Record set ▸
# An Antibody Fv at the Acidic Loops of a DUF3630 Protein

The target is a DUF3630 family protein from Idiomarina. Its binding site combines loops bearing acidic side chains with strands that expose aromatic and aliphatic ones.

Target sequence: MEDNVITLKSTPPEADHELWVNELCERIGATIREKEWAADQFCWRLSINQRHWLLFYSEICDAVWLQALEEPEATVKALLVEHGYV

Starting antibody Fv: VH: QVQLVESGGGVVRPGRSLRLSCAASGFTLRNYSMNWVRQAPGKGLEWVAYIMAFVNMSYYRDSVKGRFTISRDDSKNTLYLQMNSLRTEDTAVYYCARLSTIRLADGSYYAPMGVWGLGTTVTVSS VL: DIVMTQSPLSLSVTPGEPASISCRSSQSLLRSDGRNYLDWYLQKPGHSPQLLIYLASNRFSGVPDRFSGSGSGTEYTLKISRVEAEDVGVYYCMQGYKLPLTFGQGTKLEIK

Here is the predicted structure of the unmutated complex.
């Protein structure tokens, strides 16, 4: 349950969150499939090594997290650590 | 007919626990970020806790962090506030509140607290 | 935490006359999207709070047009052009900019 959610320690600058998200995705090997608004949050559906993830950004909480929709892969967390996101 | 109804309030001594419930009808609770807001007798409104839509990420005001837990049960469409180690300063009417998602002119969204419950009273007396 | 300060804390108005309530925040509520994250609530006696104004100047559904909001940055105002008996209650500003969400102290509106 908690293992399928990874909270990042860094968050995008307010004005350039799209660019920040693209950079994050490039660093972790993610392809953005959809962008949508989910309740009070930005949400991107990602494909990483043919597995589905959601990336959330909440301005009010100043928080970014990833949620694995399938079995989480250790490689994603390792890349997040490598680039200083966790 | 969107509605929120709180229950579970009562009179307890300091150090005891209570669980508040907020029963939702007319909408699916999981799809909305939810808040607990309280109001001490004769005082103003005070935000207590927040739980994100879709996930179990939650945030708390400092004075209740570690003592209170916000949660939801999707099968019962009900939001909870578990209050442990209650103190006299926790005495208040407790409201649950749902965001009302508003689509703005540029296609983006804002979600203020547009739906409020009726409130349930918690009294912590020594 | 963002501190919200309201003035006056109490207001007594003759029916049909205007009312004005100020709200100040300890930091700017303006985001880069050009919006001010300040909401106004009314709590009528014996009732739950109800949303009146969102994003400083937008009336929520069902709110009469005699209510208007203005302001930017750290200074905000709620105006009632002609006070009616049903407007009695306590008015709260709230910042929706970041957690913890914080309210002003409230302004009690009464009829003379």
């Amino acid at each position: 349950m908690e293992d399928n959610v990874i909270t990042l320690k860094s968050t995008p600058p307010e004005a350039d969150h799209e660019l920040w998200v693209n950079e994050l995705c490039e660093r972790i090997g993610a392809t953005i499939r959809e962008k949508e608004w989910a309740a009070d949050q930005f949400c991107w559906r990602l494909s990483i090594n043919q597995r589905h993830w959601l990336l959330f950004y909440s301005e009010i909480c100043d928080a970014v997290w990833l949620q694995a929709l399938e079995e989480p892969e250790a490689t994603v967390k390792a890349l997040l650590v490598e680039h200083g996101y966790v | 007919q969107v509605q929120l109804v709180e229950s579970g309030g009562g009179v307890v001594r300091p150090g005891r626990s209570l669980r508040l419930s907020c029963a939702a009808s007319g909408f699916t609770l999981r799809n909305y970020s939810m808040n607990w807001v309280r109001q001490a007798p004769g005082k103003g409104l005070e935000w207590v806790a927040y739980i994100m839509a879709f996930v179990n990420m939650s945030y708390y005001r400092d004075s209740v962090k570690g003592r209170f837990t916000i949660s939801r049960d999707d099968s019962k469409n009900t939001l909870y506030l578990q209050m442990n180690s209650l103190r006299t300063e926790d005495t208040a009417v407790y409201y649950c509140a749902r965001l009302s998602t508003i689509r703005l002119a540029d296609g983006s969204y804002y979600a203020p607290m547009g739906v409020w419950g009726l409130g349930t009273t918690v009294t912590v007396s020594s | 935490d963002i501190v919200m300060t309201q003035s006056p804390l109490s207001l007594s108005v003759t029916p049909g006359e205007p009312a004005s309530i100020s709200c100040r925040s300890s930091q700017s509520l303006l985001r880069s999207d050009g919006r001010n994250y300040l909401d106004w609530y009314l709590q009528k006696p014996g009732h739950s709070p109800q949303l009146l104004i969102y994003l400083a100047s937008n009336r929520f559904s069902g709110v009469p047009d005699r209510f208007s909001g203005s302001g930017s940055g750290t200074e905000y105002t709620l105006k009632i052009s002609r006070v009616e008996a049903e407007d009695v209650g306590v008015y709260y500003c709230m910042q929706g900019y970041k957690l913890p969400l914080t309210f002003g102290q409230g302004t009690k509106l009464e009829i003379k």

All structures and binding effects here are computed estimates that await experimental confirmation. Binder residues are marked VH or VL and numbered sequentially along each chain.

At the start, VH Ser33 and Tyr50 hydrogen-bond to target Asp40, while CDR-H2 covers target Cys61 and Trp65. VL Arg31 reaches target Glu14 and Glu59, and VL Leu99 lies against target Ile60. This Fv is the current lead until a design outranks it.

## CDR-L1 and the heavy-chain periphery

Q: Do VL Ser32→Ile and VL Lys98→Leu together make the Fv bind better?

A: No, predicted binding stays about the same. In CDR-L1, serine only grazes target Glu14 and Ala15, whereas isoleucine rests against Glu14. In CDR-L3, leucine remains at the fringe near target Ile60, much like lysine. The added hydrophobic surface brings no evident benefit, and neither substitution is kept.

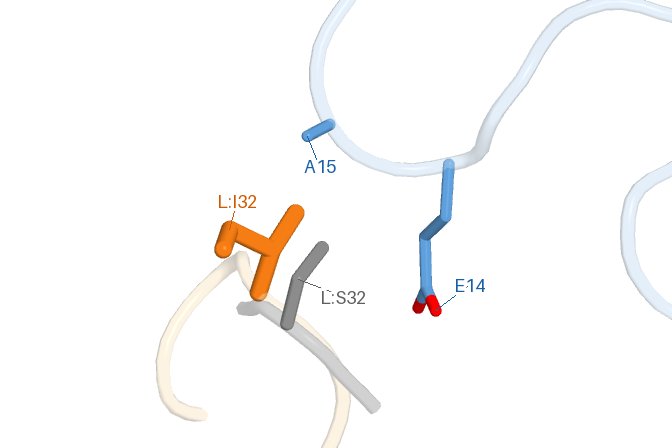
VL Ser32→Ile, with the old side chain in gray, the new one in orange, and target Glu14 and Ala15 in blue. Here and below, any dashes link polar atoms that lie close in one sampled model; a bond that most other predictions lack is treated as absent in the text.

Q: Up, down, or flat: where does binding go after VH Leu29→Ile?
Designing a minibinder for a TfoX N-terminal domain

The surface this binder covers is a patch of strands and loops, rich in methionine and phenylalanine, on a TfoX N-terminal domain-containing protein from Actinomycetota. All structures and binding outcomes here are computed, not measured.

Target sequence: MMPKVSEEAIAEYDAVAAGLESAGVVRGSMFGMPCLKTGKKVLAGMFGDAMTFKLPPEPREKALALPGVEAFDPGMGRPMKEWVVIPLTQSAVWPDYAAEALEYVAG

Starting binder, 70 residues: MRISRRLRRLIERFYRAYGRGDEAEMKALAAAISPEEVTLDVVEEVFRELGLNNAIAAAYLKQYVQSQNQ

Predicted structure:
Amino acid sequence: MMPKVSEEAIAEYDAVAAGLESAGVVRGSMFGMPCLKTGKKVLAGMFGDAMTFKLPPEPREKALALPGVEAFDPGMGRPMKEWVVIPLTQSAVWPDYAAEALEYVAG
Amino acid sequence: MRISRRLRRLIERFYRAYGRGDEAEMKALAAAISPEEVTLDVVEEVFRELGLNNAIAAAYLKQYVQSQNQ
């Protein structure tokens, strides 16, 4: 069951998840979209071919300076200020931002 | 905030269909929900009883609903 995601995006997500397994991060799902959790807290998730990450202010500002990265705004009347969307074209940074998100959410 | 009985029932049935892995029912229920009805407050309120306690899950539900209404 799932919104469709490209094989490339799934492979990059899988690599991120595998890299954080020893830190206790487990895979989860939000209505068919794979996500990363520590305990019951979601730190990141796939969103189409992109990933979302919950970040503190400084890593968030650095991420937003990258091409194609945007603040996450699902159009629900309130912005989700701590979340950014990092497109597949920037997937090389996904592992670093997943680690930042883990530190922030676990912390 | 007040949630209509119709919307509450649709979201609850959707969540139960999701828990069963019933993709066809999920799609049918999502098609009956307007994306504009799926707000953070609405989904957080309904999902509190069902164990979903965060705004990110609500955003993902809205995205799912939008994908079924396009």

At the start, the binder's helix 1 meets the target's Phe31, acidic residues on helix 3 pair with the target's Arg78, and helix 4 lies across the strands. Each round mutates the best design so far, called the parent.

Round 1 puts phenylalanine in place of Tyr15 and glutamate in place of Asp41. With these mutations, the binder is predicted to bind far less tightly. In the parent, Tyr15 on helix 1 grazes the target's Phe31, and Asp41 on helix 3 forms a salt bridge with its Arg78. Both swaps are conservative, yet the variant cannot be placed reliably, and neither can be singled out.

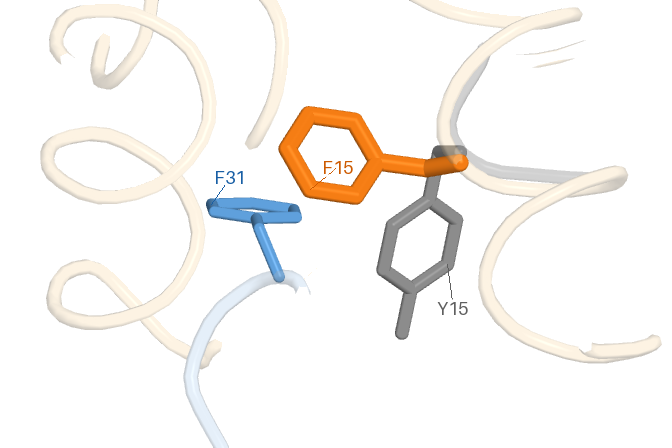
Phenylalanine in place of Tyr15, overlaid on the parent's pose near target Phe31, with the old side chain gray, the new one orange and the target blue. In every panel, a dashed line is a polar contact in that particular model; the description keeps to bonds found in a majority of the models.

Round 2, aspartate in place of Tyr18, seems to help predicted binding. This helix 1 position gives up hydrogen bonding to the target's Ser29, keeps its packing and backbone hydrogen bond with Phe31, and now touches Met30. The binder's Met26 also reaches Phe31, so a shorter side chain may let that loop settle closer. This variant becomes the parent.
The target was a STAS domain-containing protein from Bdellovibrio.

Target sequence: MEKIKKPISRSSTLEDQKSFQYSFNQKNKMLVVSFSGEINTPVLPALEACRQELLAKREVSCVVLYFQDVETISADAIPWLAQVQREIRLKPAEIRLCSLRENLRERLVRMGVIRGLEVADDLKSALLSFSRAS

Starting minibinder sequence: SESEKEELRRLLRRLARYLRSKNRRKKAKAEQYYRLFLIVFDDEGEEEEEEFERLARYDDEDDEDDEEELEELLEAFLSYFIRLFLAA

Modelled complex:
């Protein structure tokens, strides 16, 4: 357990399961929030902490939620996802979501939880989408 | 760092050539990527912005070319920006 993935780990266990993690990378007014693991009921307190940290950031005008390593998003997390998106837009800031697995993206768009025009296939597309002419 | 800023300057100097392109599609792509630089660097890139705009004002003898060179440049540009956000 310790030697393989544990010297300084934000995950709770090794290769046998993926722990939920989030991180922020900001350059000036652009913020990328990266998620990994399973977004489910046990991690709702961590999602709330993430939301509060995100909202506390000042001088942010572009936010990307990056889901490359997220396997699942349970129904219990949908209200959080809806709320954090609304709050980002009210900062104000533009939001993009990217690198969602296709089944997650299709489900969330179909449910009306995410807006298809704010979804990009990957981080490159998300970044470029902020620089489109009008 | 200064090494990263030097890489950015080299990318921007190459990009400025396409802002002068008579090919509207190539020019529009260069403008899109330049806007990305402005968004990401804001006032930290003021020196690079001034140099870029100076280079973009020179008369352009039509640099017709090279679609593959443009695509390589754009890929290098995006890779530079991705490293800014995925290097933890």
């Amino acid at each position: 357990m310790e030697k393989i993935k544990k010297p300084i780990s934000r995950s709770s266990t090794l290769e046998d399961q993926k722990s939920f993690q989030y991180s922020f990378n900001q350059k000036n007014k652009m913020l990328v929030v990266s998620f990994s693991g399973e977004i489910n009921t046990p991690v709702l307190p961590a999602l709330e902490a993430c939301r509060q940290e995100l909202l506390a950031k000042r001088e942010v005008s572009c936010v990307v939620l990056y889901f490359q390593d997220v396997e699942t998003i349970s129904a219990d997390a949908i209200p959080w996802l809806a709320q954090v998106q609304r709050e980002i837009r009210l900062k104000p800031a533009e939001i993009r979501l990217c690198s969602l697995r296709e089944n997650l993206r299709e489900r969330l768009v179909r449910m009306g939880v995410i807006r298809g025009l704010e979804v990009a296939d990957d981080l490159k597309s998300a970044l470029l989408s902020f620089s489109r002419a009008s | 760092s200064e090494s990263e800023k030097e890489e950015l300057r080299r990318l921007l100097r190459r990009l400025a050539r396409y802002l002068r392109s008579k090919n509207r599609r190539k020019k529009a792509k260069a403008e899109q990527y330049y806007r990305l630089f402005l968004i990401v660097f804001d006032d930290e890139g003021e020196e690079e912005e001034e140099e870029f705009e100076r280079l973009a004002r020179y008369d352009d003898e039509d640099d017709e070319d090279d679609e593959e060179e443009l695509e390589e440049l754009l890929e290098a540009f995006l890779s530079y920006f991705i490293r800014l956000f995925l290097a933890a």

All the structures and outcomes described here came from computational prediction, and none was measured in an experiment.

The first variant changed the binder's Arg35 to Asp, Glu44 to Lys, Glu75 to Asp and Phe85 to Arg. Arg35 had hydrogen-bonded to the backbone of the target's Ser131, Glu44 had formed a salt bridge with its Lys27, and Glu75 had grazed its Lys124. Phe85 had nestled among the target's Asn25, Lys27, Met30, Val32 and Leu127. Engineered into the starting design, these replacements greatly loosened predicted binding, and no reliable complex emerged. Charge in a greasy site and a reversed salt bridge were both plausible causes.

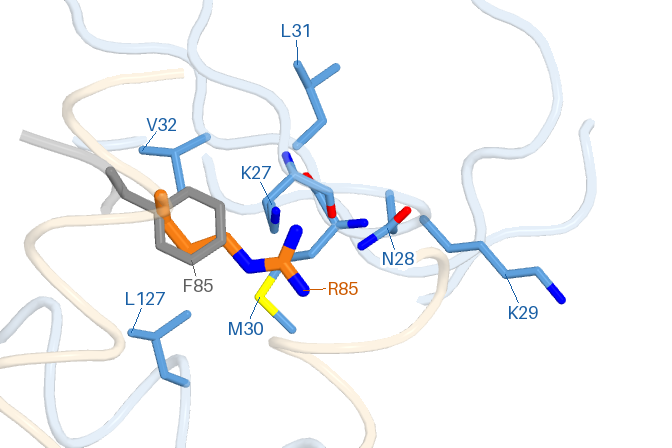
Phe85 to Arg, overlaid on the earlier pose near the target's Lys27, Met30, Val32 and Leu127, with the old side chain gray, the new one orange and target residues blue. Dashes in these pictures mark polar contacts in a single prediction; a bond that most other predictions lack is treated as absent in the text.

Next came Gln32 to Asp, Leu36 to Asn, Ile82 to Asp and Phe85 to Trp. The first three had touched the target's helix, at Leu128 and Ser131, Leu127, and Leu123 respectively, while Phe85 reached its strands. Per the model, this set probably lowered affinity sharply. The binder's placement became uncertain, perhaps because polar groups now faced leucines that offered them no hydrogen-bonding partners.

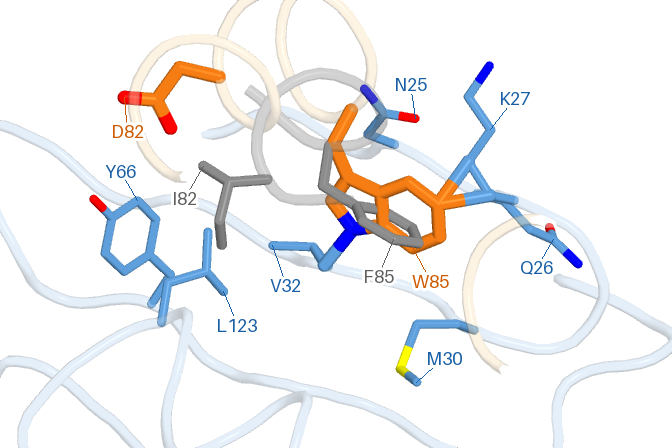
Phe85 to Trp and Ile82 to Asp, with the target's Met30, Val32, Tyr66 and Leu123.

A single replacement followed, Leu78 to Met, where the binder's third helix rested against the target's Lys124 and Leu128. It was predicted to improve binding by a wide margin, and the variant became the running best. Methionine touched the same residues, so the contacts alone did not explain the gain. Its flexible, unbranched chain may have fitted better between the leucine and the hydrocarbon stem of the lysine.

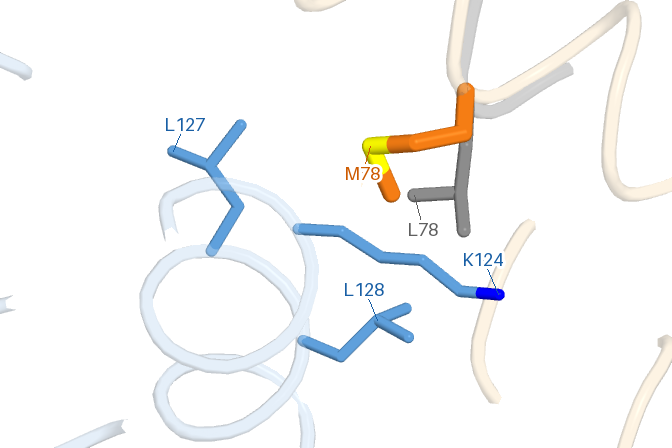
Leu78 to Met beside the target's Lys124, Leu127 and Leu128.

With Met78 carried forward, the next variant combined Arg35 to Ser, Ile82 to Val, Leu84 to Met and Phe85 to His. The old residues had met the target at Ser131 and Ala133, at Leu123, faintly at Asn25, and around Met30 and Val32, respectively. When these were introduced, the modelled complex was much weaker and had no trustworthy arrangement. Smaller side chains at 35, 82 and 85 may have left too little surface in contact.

Problem requirements ▸ Restate, word for word and with nothing added, the lines from the beginning of the records above through the line that contains "Here is the".

Result of the exercise ▸
# An Antibody Fv at the Acidic Loops of a DUF3630 Protein

The target is a DUF3630 family protein from Idiomarina. Its binding site combines loops bearing acidic side chains with strands that expose aromatic and aliphatic ones.

Target sequence: MEDNVITLKSTPPEADHELWVNELCERIGATIREKEWAADQFCWRLSINQRHWLLFYSEICDAVWLQALEEPEATVKALLVEHGYV

Starting antibody Fv: VH: QVQLVESGGGVVRPGRSLRLSCAASGFTLRNYSMNWVRQAPGKGLEWVAYIMAFVNMSYYRDSVKGRFTISRDDSKNTLYLQMNSLRTEDTAVYYCARLSTIRLADGSYYAPMGVWGLGTTVTVSS VL: DIVMTQSPLSLSVTPGEPASISCRSSQSLLRSDGRNYLDWYLQKPGHSPQLLIYLASNRFSGVPDRFSGSGSGTEYTLKISRVEAEDVGVYYCMQGYKLPLTFGQGTKLEIK

Here is the predicted structure of the unmutated complex.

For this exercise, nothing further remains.